Maritime News

Asian Crop Importers Brace for Delays After Ida Hits US Export Hub

Asia’s grain and oilseed buyers are set to face shipping delays of at least one month after Hurricane Ida damaged key export terminals around the U.S. Gulf Coast, two traders and one miller said. The slowdown in supplies is likely to stoke food inflation fears for price-sensitive consumers in Asia, where many importers have already drawn down crop inventories after having been forced to curb purchases amid volatile crop prices and COVID-related supply disruptions this year.

Importers led by top soybean buyer China, major corn buyer Japan and number two wheat importer Indonesia are likely to take a hit after top exporters such as Cargill suffered damage to grain-loading facilities.

“We have trading companies asking us to roll over shipping contracts from September to October, as it will take at least one month to get things back to near normal,” said one trading manager at an international company which runs soybean and wheat processing plants across Asia.

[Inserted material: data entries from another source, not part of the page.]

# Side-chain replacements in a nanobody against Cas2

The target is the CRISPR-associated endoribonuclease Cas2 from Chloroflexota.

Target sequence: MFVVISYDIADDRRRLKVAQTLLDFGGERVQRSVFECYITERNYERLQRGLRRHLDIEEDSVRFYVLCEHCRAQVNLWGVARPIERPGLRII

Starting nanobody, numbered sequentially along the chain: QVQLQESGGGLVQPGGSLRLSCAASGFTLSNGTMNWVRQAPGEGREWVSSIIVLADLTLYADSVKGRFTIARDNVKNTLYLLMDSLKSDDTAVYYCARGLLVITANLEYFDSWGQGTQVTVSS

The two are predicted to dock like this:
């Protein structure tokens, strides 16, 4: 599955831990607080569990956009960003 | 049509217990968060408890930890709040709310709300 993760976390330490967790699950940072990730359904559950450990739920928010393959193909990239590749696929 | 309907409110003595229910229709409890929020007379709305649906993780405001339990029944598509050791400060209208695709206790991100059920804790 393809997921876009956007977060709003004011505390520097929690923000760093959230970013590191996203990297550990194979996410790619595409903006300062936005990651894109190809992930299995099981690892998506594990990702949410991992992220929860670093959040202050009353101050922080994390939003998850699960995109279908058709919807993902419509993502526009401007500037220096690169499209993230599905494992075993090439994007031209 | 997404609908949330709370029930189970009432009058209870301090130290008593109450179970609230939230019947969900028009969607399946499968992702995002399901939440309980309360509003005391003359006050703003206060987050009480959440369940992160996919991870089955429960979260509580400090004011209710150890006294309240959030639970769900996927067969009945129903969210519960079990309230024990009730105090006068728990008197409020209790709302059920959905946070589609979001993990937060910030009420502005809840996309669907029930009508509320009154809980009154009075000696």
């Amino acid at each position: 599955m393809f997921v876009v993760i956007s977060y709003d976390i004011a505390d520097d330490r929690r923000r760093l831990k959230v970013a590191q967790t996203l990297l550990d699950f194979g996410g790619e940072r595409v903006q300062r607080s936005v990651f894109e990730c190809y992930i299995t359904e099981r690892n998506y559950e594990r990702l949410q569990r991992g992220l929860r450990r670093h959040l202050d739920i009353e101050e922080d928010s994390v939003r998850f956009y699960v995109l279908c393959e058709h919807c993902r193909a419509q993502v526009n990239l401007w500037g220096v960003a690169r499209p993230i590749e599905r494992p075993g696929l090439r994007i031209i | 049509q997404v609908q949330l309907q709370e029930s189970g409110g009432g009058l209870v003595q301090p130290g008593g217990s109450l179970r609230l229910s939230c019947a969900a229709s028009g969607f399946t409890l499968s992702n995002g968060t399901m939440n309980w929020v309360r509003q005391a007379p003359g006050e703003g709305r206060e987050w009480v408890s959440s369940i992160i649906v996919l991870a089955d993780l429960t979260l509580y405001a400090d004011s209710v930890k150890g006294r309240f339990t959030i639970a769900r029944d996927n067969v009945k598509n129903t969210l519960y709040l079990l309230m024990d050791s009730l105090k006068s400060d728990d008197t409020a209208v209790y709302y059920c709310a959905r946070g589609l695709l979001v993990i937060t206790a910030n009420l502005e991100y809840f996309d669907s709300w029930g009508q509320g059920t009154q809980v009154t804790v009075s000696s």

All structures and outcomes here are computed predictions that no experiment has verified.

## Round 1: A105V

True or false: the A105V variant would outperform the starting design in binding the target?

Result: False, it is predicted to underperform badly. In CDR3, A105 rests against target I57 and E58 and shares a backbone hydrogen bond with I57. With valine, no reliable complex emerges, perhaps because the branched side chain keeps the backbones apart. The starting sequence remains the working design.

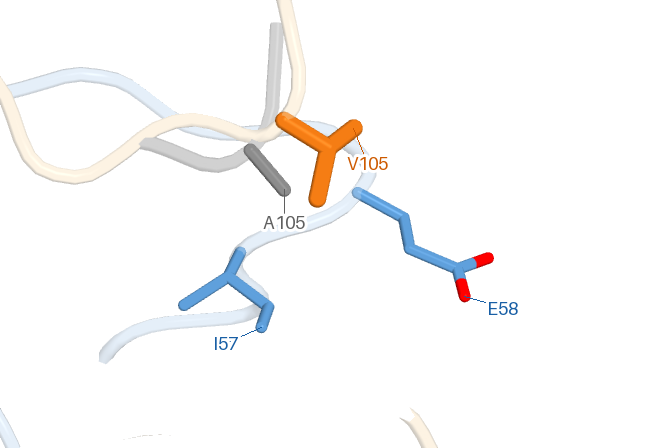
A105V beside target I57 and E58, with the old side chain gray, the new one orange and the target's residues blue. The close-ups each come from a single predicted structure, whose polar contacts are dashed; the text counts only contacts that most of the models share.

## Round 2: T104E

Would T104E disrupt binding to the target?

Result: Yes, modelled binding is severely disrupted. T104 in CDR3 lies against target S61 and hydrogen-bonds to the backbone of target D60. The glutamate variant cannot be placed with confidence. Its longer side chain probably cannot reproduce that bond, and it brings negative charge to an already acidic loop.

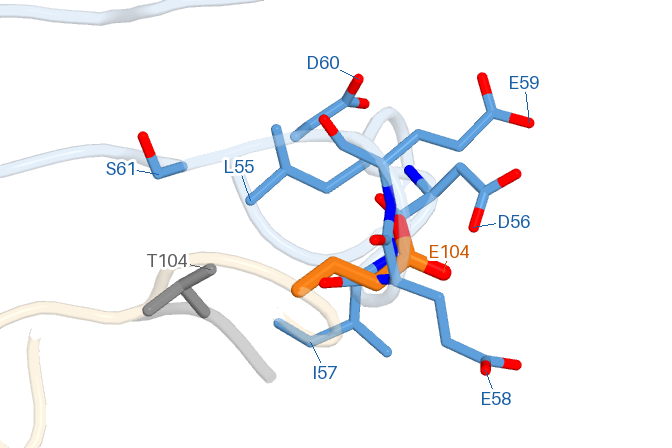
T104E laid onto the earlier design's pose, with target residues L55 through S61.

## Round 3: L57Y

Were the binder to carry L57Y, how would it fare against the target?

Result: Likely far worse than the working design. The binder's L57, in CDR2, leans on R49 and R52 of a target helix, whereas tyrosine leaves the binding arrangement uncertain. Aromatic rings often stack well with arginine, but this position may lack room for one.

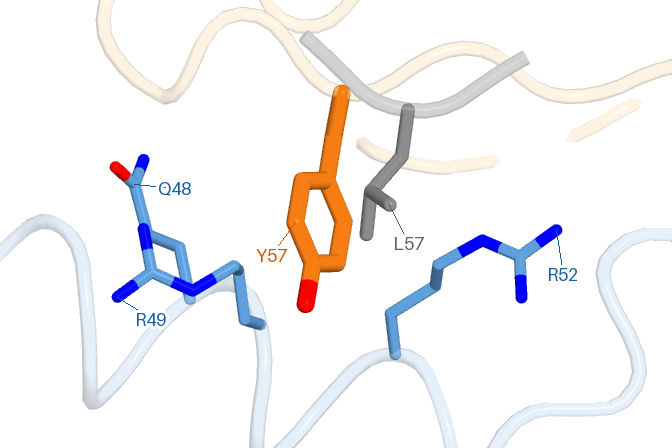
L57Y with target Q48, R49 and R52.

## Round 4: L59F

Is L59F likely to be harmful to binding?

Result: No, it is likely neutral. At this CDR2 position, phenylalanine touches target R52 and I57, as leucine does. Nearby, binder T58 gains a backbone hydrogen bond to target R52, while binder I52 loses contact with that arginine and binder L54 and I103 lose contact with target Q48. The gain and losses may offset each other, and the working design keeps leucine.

“There is also talk of cancellations.”

The sources declined to be identified because they weren’t authorized to speak to the media.

Hurricane Ida which roared ashore last week caused damage to export facilities with more suppliers reporting losses.

Crop exports from Gulf coast terminals in southern Louisiana – which handle roughly 60% of U.S. crop shipments – remained severely limited on Tuesday, even after the U.S. Coast Guard reopened the lower Mississippi River to shipping traffic over the weekend.

Drop off
The damaged infrastructure is already having an effect on export volumes.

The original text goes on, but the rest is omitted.